In 2011, catalan artist Maxime Berthou “performed” a successful cloud bursting gesture by launching 15 kilograms of silver iodine in the skies.  

The project was called “Paparuda”, the name of a Eastern European pagan rain ritual.  The consequences of this type of geo-engineering art project have rippled through time and brought us to an epoch where the rise of crypto “primitives” (coins, NFTs, DAOs) and their integration into more and more aspects of our lives have led us to understand as a parallel economy with real world consequences.  

What if this parallel economy could be leveraged to push the development of large scale art projects, fund grants and interventions for those under hydric stress, and fuel a community that can act towards these goals whilst simultaneously finding economic benefits?  This is the question that the new iteration of Paparuda answers, by creating a project that lives somewhere between art, finance, philanthropy, impact funding, sustainability action and the power of human coordination.  

In practice, Paparuda focuses on clouds as the stateless citizens of our skies and yet both critical parts of our water management needs and geo-political actors of increasing importance.  

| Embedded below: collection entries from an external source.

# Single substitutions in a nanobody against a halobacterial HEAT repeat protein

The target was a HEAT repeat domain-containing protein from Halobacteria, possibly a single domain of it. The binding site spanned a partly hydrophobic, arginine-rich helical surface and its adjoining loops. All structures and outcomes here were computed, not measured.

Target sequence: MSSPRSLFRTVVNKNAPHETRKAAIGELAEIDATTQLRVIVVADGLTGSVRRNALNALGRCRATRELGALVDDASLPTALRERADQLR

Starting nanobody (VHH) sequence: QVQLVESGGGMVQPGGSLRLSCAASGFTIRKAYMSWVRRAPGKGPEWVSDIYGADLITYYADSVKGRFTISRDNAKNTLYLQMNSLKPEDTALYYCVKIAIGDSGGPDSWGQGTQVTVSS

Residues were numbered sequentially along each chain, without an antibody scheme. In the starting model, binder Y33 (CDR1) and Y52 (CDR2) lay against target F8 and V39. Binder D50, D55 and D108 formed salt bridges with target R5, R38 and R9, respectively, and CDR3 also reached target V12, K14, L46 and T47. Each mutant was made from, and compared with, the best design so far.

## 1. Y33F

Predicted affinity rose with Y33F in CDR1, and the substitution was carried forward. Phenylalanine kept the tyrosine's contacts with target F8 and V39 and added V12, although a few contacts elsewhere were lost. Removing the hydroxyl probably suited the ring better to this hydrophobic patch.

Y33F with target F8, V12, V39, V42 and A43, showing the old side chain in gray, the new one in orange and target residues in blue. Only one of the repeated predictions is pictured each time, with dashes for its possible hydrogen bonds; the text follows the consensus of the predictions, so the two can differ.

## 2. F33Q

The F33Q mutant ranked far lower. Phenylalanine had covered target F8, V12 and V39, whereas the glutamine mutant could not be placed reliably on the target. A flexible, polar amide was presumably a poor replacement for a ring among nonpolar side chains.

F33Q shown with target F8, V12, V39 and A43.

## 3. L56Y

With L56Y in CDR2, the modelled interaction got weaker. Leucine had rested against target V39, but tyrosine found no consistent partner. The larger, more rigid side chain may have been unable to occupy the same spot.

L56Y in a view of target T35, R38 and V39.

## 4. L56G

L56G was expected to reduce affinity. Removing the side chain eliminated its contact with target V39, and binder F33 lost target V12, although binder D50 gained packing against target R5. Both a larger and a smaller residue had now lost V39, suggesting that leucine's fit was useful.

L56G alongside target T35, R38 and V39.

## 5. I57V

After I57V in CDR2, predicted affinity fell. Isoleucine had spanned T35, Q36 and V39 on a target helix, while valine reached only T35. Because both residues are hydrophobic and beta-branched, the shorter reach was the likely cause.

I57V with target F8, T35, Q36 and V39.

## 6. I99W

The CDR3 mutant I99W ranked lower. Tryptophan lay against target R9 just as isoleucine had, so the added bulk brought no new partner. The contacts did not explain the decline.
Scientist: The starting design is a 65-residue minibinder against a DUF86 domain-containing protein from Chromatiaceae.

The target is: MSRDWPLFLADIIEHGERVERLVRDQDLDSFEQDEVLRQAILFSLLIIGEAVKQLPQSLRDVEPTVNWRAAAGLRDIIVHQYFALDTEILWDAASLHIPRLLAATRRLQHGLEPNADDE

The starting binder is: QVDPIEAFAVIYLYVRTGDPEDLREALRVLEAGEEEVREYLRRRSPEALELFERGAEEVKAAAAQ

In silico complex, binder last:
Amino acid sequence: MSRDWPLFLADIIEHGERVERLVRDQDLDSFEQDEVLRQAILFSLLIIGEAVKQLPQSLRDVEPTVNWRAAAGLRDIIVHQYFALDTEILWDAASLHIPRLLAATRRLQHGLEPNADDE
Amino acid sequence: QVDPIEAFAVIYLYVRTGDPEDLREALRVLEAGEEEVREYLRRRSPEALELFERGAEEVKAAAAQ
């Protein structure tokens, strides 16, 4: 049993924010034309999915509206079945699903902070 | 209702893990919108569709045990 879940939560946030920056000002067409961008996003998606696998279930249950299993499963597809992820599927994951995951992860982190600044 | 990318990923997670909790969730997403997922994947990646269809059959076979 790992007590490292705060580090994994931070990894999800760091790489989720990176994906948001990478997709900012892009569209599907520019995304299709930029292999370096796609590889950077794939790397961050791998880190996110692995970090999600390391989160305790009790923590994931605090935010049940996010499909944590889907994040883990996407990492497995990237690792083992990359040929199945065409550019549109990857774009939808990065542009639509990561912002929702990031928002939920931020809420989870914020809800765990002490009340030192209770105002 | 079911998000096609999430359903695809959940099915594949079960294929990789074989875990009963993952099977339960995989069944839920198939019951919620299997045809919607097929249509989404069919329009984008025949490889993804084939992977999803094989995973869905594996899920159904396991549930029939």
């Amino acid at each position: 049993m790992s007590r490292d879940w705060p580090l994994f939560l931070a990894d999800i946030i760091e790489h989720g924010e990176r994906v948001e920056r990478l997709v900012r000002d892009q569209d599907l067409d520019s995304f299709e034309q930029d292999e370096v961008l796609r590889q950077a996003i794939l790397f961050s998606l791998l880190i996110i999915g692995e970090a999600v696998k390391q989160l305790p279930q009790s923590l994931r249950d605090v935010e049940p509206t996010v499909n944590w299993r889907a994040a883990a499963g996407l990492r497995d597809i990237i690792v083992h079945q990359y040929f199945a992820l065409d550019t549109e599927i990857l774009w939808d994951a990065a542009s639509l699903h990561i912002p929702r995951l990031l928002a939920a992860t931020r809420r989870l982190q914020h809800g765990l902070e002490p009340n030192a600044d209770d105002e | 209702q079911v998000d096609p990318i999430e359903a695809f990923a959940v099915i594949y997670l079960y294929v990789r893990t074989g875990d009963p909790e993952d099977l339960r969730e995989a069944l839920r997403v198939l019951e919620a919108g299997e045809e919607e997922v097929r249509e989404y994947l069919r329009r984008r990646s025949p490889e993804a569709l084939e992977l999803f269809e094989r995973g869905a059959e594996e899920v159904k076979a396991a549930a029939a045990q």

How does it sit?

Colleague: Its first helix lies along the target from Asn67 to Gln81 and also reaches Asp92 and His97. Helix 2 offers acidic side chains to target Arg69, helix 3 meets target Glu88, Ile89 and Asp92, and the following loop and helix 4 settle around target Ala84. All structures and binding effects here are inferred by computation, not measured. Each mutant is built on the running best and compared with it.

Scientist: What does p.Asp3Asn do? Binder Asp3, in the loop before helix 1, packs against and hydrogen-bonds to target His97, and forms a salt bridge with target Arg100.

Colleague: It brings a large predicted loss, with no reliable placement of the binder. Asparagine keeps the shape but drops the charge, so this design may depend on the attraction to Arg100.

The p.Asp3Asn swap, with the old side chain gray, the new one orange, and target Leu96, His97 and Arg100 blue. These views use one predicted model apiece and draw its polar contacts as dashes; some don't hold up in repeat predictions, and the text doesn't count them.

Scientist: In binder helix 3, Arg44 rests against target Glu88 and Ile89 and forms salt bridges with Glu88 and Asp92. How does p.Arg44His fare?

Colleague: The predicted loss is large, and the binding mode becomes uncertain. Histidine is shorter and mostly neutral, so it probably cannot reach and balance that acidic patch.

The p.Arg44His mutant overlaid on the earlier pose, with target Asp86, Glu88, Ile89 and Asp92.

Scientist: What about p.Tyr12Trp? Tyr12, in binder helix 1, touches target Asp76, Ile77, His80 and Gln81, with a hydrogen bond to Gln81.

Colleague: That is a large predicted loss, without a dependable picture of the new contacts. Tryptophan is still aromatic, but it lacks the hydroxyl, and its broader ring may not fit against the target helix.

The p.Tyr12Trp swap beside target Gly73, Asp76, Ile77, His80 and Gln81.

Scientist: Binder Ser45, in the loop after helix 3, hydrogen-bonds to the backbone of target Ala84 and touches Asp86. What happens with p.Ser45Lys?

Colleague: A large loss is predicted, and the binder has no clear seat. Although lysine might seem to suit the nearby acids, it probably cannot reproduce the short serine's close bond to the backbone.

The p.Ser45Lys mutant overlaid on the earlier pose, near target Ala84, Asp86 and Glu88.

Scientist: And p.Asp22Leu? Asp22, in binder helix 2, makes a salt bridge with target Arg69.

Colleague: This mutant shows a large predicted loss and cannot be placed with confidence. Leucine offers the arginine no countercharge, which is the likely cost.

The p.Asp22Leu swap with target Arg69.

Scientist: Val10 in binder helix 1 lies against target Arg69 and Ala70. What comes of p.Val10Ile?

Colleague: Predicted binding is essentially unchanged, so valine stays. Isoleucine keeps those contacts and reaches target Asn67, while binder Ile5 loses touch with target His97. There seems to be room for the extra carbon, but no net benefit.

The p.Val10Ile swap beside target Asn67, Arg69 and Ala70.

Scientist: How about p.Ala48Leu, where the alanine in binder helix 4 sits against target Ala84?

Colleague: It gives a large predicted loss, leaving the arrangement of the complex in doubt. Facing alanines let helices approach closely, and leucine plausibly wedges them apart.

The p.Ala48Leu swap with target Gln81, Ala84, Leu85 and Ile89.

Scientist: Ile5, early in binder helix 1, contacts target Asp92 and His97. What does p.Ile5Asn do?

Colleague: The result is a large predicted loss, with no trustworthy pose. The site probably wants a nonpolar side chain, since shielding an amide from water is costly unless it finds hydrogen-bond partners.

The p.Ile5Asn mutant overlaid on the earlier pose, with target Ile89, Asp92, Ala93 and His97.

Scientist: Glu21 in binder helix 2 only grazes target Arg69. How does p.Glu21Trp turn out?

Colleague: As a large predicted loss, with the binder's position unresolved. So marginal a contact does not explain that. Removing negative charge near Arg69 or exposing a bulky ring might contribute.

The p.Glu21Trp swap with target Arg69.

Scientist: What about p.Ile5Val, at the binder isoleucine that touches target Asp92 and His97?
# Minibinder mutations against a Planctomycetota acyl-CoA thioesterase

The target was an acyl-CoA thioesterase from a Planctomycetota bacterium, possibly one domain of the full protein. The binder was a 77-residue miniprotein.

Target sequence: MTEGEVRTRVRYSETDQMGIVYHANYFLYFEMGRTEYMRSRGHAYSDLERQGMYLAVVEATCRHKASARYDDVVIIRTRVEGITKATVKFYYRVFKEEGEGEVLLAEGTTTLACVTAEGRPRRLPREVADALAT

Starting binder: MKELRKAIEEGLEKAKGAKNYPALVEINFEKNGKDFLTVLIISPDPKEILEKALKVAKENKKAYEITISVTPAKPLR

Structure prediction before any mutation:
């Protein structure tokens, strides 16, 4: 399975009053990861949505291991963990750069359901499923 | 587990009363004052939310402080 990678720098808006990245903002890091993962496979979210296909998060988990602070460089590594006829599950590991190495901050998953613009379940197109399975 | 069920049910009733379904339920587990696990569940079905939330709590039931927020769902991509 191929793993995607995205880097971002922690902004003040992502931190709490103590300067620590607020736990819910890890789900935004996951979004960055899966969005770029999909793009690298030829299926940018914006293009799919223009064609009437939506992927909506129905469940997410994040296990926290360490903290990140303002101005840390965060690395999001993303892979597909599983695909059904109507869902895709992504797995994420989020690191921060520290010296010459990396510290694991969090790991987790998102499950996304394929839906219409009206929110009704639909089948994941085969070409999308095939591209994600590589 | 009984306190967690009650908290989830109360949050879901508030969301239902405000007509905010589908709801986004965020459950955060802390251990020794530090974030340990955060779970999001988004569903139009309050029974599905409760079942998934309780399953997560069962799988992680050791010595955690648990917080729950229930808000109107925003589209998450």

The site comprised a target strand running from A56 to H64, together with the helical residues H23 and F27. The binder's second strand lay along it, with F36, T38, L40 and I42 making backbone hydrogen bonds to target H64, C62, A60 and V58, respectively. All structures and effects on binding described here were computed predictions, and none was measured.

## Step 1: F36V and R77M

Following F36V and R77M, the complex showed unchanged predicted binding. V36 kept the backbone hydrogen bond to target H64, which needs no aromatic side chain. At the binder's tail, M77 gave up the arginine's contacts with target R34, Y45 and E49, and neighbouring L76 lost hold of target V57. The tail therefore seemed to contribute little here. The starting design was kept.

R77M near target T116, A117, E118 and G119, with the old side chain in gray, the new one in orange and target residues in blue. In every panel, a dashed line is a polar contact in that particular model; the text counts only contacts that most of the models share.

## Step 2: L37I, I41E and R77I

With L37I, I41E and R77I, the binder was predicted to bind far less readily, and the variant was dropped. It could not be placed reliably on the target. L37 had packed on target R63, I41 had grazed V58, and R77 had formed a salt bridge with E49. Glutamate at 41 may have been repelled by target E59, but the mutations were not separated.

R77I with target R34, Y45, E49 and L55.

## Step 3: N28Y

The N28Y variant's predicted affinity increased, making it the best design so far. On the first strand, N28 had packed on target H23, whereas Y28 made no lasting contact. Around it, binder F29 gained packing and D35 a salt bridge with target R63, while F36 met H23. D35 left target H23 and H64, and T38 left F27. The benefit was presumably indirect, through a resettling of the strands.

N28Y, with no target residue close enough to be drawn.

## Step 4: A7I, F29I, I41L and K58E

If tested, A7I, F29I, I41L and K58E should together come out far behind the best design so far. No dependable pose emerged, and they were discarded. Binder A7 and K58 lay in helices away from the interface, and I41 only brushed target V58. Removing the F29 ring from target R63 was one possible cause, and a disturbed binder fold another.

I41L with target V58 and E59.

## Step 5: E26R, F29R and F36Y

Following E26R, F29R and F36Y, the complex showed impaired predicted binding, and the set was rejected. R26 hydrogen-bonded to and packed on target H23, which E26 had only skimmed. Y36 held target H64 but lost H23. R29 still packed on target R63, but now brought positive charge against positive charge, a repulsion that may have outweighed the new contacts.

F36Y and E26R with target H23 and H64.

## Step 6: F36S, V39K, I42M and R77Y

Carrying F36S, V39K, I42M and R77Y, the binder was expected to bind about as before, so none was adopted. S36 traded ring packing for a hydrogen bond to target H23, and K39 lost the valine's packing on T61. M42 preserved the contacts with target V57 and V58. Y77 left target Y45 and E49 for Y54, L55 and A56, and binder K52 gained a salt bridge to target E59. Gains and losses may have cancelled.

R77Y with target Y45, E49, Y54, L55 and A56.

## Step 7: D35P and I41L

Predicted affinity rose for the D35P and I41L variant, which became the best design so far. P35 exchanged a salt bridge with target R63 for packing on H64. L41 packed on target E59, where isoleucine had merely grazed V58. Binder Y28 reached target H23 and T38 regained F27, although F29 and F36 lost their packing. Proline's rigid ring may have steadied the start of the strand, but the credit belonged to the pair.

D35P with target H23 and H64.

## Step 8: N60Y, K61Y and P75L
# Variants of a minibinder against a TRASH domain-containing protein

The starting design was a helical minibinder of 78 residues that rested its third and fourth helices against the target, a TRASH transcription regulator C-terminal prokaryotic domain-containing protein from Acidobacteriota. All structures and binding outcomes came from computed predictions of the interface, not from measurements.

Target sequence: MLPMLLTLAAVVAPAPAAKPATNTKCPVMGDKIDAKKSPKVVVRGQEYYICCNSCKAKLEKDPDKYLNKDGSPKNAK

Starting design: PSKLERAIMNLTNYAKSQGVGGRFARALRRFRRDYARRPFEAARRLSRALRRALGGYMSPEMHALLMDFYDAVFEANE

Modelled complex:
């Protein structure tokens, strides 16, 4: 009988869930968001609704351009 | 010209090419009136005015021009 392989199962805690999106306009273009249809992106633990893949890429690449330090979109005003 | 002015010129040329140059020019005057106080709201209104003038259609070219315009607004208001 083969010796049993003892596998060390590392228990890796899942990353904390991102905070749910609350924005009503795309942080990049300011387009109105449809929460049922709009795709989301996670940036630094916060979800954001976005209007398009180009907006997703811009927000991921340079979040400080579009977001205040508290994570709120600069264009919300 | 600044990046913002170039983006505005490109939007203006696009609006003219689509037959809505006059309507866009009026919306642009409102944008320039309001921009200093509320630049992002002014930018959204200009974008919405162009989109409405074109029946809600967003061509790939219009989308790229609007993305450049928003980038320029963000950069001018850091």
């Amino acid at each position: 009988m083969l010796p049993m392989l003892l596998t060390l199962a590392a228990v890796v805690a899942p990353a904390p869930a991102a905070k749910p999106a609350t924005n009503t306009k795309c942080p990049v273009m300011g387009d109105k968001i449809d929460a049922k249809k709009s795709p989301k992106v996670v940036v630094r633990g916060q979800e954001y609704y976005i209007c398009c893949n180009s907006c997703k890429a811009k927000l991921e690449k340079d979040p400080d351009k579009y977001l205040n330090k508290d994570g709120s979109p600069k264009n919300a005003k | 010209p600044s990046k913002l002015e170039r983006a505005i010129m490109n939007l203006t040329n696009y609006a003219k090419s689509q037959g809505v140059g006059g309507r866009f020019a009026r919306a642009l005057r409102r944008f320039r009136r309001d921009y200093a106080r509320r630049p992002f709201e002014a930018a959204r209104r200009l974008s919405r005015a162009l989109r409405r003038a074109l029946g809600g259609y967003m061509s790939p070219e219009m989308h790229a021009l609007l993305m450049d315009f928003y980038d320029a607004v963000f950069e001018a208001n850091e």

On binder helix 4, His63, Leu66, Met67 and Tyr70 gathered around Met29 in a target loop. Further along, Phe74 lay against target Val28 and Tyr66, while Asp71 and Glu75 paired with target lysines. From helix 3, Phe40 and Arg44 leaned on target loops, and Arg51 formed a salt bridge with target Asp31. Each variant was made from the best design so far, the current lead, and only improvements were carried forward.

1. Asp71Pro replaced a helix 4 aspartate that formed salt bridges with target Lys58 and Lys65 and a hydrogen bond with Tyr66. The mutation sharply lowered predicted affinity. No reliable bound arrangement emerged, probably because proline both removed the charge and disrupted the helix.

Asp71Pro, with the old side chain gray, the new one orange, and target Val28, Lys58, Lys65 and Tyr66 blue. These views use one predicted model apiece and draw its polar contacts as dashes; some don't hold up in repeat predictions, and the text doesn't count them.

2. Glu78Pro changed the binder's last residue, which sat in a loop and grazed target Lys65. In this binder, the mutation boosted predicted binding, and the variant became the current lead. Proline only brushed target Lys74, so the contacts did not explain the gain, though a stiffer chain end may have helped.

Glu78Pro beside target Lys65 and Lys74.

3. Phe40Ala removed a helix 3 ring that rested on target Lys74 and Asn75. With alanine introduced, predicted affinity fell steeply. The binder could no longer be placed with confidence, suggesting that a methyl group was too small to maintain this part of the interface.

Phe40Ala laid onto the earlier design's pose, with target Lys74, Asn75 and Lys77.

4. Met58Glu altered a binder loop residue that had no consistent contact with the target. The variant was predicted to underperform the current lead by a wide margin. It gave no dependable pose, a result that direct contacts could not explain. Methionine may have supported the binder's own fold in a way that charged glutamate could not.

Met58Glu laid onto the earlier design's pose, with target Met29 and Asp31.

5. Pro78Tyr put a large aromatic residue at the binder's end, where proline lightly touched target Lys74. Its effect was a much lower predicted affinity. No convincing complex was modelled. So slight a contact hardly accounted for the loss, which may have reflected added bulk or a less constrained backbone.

Cloud NFTs that will finance the operations of a DAO that provides grands to a variety of projects in between art and sustainability, and by backing both the DAO and the NFTs with a token poetically pegged to the amount of drinkable water in our skies, we are putting forth a circular “arteconomy”.






Circularity



Paparuda is built on three core elements, each one functioning within its own set of rules, yet feeding each other to grow and flourish.



Clouds NFTs, generated every day from real world cloud data, are sold on auction.  
Each cloud acts as a key to a DAO, where proposals are submitted and acted upon on a monthly basis. Each NFT is worth its “weight in water”, and this hydric volume is represented by the RAIN Token, a fungible token with a limited supply.



 
« If climate change is the shark, then water is the teeth » James P. Bruce

Water has always been a somewhat « public » ressource. Just like air, it has not become a privatized entity, by and large. Water is also a complex « hyper object » (to borrow Timothy Morton’s idiom), that can take many forms beyond its actual material states. For example it would be hard to compare a river in New Zealand with legal rights to territorial sea waters to public utility water coming out of a faucet to the mountain spring ending in a stream running through private and public land. In other words, water exists on many planes, legal, geo-political, economical, practical, religious, poetic and more.

The Paparuda project places itself squarely at the intersection of all these incarnations of water, but if anything it places itself in closest proximity to water as a means of survival, a critical ressource for humanity, and, in our current capitalocene, as a commodity. As an art project that is by definition socially engaged, Paparuda is able to translate issues between spheres, making economic issues poetic, and social justice issues economical. It is an art project is the broad sense of the term, an engagement with our time, its most critical issues, in ways that elevate the discourse beyond parties, vested interests and cronyism.